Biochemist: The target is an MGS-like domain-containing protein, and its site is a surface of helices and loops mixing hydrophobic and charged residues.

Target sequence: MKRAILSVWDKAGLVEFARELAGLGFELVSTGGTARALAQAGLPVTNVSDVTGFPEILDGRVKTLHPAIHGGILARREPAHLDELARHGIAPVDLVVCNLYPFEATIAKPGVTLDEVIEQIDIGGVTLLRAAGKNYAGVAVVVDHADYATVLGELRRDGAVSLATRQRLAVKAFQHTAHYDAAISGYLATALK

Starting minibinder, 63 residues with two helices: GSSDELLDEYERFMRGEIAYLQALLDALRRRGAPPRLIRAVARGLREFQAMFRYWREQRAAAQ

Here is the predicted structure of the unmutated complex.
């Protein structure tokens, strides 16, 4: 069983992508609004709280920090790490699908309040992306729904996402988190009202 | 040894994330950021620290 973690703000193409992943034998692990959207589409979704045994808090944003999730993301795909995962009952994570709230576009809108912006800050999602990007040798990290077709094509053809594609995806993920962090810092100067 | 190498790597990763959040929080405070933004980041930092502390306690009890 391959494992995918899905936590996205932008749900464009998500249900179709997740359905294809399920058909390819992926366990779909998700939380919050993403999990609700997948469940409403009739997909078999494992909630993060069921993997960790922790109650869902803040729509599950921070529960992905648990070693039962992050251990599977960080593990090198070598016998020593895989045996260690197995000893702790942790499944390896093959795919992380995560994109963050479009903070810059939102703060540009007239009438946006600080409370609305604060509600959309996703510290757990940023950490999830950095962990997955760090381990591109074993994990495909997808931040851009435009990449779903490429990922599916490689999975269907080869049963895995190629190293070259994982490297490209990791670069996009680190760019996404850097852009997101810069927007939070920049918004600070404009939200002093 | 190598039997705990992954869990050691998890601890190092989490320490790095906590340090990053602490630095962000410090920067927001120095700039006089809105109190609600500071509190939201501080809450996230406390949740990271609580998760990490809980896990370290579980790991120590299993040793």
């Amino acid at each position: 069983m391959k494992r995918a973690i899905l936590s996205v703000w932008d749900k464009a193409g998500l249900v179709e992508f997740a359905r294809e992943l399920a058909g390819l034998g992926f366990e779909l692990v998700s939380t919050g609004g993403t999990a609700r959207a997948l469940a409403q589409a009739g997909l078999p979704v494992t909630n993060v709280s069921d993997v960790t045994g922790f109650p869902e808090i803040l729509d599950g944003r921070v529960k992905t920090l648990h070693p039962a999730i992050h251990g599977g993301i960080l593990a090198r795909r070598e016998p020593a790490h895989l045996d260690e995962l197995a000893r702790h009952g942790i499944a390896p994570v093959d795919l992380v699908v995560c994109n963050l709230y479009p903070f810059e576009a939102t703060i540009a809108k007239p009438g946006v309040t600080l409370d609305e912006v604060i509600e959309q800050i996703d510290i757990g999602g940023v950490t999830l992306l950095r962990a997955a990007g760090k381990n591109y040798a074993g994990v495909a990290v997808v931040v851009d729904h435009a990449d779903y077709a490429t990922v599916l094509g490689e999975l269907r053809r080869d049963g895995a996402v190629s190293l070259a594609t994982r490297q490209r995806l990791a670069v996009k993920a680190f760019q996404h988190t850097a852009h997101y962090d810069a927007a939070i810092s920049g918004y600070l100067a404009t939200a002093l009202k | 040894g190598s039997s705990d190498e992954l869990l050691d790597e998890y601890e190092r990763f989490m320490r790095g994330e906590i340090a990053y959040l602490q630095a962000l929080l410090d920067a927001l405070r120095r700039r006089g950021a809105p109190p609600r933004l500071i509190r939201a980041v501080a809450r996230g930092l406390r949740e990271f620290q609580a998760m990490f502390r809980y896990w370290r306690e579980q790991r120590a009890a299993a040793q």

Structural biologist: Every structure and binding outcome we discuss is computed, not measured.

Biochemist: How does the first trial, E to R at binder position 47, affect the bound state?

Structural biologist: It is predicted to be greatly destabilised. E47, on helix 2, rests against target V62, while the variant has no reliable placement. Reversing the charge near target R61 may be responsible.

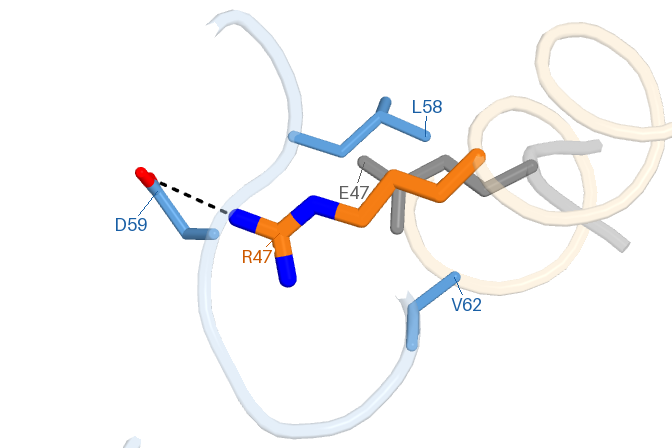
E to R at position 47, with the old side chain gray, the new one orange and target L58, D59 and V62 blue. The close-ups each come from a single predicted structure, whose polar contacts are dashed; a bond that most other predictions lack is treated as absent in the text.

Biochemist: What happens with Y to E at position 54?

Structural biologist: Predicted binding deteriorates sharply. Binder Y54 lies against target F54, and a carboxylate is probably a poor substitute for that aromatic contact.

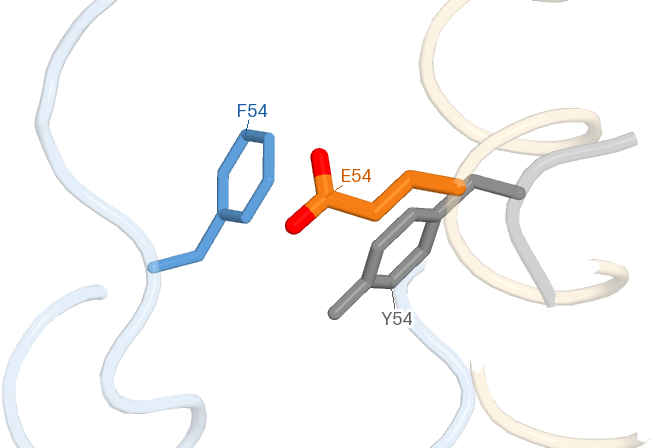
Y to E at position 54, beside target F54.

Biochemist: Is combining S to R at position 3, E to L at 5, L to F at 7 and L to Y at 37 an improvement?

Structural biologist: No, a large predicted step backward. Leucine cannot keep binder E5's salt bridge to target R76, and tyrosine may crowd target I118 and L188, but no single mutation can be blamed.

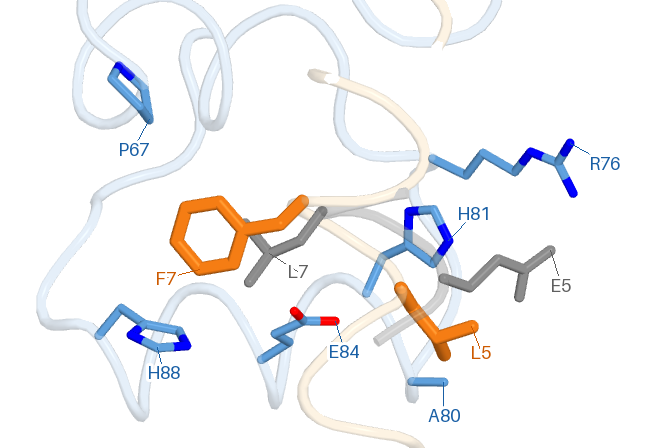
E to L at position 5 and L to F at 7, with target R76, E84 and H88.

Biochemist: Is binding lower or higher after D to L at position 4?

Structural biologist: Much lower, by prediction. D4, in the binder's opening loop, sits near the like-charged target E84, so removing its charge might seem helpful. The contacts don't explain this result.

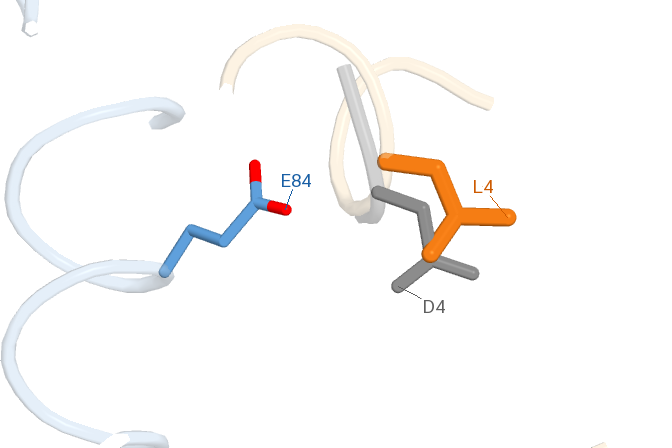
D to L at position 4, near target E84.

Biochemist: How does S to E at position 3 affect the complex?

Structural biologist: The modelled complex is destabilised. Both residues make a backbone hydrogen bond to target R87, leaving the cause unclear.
● ● ●
For the listing above, state how many lines contain the string "near". Give the number and nothing else.

3